Magnification as a Probe of Dark Matter Halos at high redshift
Ludovic Van Waerbeke, Hendrik Hildebrandt, Jes Ford, Martha, Milkeraitis

TL;DR
This paper introduces a novel lensing magnification method to measure dark matter halo profiles at high redshift using photometric redshifts, avoiding the need for galaxy shape measurements.
Contribution
It presents a new approach leveraging lensing magnification with photometric redshifts to study dark matter halos at high redshift, demonstrated through a feasibility study.
Findings
Magnification can probe dark matter halos without galaxy shape data.
Stacking of high-redshift galaxies enhances signal detection.
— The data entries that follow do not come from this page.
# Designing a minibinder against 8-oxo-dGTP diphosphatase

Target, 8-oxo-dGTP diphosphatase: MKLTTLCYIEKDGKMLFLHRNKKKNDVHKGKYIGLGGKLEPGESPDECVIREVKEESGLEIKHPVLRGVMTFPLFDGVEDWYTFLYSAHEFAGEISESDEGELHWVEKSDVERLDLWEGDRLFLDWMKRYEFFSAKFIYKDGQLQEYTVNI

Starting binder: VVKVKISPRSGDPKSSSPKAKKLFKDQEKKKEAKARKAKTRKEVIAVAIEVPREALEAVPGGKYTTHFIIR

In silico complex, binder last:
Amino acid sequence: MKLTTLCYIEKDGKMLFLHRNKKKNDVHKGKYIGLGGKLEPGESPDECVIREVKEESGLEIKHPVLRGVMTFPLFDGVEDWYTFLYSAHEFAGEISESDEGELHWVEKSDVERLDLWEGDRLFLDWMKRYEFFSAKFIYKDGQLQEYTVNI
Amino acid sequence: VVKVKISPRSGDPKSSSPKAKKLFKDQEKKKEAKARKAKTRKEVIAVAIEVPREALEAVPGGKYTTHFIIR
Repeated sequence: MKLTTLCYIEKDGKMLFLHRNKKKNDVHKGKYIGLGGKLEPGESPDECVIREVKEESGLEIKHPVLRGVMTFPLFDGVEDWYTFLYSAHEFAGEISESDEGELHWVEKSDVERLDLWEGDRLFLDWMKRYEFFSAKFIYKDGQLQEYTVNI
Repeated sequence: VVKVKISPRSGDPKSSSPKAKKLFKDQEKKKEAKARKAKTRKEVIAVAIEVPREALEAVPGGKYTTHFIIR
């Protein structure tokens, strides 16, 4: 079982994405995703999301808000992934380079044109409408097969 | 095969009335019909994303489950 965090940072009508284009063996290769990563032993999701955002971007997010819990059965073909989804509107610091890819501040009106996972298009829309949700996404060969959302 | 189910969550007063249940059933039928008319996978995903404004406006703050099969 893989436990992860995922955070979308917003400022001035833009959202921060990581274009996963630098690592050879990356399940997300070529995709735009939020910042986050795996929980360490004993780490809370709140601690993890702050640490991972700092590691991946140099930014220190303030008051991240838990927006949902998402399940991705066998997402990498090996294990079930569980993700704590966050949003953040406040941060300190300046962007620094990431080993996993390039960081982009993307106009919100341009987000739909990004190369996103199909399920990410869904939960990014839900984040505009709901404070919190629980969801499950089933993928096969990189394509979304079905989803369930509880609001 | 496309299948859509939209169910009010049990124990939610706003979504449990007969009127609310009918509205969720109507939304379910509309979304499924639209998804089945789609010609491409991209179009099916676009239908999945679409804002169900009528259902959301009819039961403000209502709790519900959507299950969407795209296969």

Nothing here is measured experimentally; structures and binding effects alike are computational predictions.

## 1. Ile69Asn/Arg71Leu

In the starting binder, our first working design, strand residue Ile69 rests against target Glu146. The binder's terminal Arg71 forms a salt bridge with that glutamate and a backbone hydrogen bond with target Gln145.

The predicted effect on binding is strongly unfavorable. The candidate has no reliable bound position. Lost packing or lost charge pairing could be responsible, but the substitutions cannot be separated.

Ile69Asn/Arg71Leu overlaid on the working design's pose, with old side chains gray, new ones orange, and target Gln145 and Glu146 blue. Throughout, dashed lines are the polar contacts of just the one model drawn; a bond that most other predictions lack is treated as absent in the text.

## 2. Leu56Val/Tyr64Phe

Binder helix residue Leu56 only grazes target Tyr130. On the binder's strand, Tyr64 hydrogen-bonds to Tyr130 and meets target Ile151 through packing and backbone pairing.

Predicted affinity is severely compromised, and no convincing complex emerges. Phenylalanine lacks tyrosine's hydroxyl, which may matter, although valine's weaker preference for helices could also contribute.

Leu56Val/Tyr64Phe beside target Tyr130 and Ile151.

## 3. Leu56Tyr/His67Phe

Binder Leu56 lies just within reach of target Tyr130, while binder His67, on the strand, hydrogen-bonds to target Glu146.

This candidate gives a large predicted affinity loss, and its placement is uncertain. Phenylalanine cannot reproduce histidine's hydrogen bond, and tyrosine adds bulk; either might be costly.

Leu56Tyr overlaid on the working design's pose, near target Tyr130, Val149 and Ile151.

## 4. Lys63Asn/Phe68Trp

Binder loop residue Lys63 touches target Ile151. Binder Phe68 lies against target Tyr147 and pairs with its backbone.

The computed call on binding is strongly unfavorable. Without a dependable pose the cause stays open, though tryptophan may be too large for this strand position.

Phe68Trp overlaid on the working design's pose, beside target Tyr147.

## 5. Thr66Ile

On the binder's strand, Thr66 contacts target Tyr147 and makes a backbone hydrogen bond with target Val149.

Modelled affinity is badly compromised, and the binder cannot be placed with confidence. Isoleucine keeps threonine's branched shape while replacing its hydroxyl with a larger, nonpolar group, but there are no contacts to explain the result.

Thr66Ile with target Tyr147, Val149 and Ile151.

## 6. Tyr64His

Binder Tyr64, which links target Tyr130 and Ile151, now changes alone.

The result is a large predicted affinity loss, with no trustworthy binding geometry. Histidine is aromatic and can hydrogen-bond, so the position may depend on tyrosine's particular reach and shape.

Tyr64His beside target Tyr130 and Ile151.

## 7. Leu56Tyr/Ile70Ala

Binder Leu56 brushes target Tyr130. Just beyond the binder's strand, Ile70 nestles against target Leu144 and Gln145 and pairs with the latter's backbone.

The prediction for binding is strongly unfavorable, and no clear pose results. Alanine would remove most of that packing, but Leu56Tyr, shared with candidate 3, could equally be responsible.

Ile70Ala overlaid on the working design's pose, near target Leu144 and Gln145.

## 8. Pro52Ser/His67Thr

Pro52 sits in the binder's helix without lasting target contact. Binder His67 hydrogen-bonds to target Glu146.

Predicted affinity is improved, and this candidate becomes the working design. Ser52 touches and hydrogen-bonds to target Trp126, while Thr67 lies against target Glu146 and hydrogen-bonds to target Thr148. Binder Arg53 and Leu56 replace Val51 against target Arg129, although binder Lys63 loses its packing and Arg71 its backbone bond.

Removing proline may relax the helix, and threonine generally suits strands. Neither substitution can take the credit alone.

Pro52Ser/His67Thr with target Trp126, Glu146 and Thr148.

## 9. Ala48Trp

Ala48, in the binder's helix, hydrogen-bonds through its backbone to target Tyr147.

New observational window for high-redshift dark matter studies.
Abstract
We propose a new approach for measuring the mass profile and shape of groups and clusters of galaxies, which uses lensing magnification of distant background galaxies. The main advantage of lensing magnification is that, unlike lensing shear, it relies on accurate photometric redshifts only and not galaxy shapes, thus enabling the study of the dark matter distribution with unresolved source galaxies. We present a feasibility study, using a real population of z > 2.5 Lyman Break Galaxies as source galaxies, and where, similar to galaxy-galaxy lensing, foreground lenses are stacked in order to increase the signal-to-noise. We find that there is an interesting new observational window for gravitational lensing as a probe of dark matter halos at high redshift, which does not require measurement of galaxy shapes.